• _Task to complete_
Every line below from the one containing "I100F, with target" through the one containing "I100L, with target" is to be printed exactly, with the pictures omitted.

Segment Start: Input material

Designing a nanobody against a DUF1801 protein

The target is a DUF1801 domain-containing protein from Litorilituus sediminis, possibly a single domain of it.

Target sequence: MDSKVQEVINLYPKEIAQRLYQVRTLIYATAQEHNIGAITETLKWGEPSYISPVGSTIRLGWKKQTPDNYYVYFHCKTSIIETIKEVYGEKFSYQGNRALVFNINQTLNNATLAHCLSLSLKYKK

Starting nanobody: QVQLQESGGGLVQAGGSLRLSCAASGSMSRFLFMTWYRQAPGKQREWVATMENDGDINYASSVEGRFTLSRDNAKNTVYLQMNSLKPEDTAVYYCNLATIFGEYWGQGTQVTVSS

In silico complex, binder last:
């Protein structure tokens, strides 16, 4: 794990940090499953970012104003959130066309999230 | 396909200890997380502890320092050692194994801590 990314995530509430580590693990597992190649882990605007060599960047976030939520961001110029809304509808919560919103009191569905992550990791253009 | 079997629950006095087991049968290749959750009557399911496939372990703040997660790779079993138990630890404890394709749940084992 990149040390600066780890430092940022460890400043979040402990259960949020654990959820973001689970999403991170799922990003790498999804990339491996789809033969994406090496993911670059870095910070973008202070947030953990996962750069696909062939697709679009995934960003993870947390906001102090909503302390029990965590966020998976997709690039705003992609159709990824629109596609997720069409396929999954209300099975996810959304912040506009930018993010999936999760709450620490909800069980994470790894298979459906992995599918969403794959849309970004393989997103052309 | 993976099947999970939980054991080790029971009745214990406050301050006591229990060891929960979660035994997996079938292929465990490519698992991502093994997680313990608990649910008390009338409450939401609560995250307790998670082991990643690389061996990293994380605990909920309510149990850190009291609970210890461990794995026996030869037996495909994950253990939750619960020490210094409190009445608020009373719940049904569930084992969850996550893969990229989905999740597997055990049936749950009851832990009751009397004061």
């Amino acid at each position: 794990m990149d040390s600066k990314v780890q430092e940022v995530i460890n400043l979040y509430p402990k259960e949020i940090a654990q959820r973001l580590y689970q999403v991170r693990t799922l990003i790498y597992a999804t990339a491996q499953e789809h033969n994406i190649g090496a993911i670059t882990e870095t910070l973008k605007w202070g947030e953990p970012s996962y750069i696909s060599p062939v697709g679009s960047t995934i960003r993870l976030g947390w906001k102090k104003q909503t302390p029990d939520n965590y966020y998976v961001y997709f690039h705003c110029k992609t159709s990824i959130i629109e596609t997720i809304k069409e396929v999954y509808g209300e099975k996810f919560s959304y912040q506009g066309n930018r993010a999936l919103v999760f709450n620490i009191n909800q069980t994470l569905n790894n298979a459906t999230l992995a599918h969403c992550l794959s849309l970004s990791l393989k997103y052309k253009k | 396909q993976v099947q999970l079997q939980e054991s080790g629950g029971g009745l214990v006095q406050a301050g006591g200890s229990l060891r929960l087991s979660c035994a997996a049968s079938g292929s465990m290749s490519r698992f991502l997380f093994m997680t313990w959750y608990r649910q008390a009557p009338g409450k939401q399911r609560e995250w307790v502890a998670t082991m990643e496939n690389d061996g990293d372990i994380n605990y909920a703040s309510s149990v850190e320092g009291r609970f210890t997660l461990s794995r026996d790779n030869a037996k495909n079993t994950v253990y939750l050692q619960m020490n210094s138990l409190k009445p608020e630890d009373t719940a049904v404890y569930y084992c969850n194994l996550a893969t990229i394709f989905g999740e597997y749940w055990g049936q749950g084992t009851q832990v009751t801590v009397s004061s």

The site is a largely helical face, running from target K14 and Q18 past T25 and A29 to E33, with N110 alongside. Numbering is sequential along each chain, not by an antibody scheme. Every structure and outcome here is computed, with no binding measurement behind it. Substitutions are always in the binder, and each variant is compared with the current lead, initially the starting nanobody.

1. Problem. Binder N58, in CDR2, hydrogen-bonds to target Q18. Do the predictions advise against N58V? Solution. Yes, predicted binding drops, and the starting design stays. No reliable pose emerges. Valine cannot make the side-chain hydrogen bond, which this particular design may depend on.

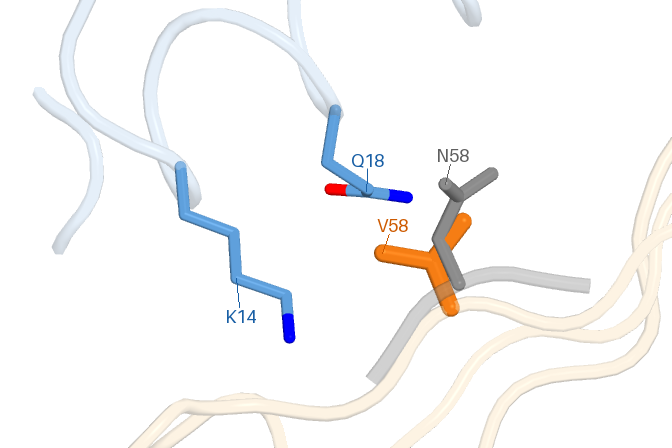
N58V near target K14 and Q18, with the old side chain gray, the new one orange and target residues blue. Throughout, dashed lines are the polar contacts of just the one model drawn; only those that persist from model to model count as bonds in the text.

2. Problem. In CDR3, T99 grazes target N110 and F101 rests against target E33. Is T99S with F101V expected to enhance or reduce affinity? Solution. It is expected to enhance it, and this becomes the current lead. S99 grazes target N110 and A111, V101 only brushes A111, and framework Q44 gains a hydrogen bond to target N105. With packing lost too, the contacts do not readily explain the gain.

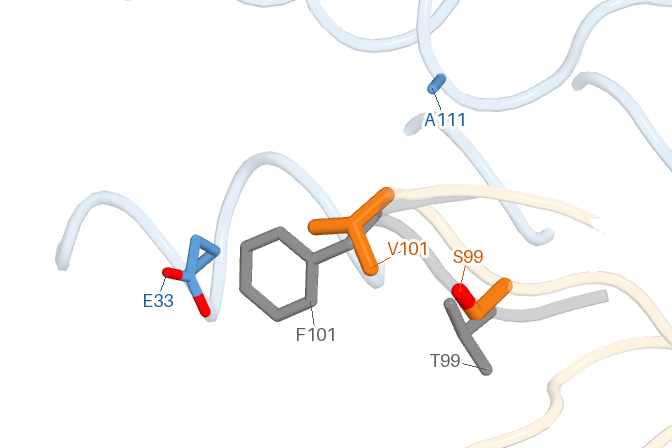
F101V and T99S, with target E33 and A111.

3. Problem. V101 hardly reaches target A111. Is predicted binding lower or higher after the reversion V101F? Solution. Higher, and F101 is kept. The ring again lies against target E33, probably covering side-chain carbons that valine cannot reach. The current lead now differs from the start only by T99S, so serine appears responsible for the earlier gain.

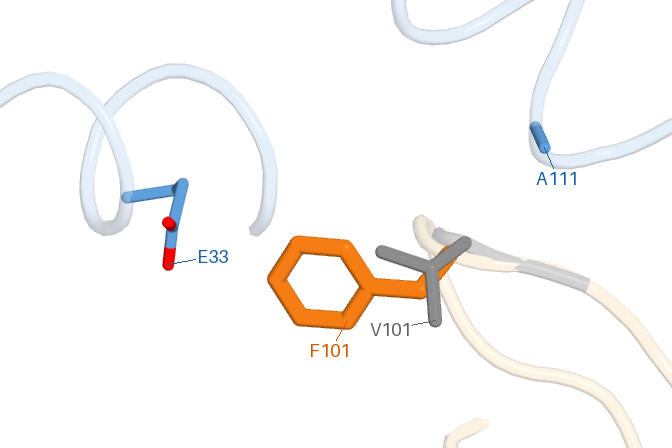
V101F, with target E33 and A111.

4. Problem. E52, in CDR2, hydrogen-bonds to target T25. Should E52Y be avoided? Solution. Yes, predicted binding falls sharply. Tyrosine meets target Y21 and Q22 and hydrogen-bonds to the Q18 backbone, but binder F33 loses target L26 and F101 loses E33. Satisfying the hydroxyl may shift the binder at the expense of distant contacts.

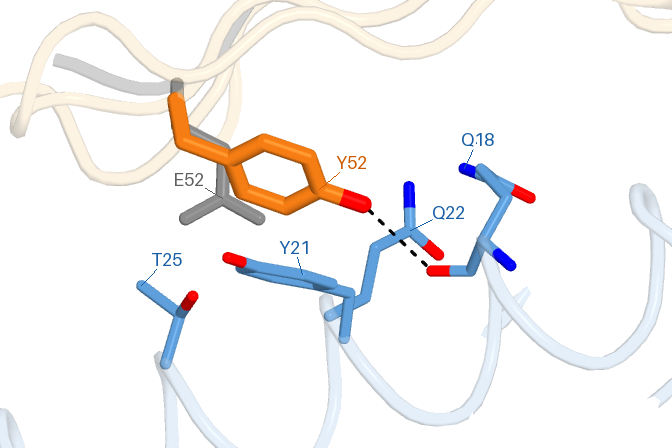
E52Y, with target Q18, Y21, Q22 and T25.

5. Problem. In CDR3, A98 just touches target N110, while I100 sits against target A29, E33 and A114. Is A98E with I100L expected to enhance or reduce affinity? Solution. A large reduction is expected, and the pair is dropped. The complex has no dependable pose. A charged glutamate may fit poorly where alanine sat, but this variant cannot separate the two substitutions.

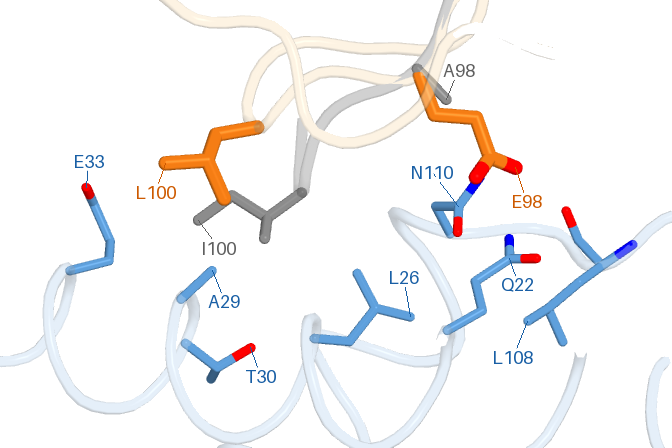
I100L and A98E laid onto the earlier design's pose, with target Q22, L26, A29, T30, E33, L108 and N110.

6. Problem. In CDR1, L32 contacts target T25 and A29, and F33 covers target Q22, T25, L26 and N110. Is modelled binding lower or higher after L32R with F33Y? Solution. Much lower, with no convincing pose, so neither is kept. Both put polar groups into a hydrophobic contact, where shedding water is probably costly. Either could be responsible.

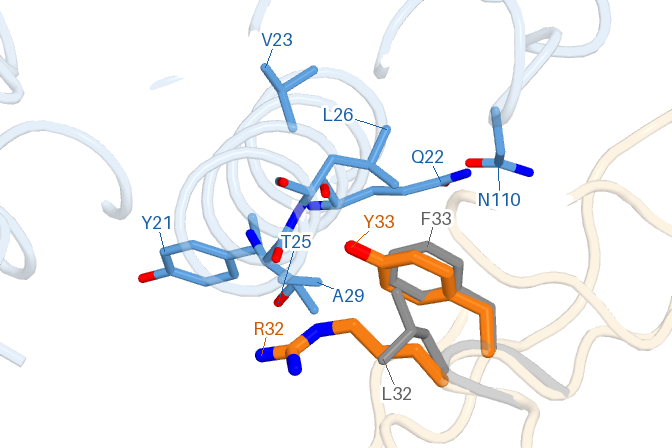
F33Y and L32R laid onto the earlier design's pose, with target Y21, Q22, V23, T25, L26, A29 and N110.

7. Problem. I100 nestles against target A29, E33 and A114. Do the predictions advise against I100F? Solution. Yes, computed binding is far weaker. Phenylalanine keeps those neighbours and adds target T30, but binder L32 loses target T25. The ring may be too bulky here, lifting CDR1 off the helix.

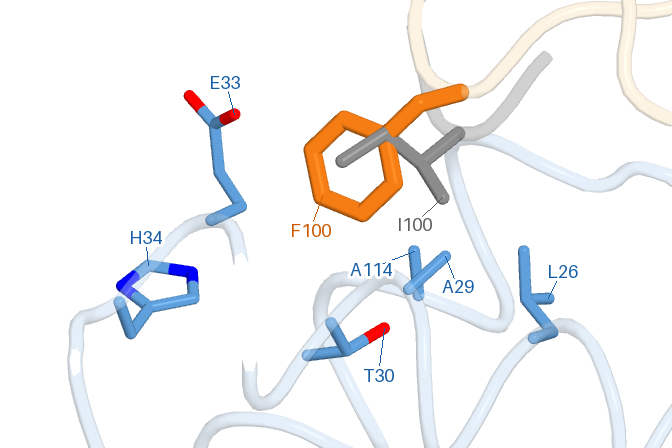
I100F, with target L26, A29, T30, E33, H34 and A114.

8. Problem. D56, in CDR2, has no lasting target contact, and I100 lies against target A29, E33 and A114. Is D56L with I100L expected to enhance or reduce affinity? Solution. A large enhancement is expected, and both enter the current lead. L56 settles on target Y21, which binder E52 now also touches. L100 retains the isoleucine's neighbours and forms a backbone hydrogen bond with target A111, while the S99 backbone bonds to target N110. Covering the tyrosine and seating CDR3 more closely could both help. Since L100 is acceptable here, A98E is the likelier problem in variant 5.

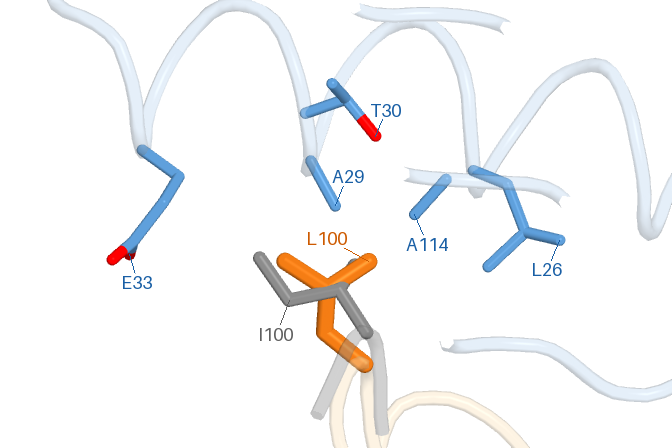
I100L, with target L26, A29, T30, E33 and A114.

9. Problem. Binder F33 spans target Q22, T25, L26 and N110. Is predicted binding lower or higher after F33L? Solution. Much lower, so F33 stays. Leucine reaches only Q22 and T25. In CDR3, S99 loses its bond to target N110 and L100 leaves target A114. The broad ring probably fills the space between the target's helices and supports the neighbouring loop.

Segment End: Input material

• _Finished task_
I100F, with target L26, A29, T30, E33, H34 and A114.

8. Problem. D56, in CDR2, has no lasting target contact, and I100 lies against target A29, E33 and A114. Is D56L with I100L expected to enhance or reduce affinity? Solution. A large enhancement is expected, and both enter the current lead. L56 settles on target Y21, which binder E52 now also touches. L100 retains the isoleucine's neighbours and forms a backbone hydrogen bond with target A111, while the S99 backbone bonds to target N110. Covering the tyrosine and seating CDR3 more closely could both help. Since L100 is acceptable here, A98E is the likelier problem in variant 5.

I100L, with target L26, A29, T30, E33 and A114.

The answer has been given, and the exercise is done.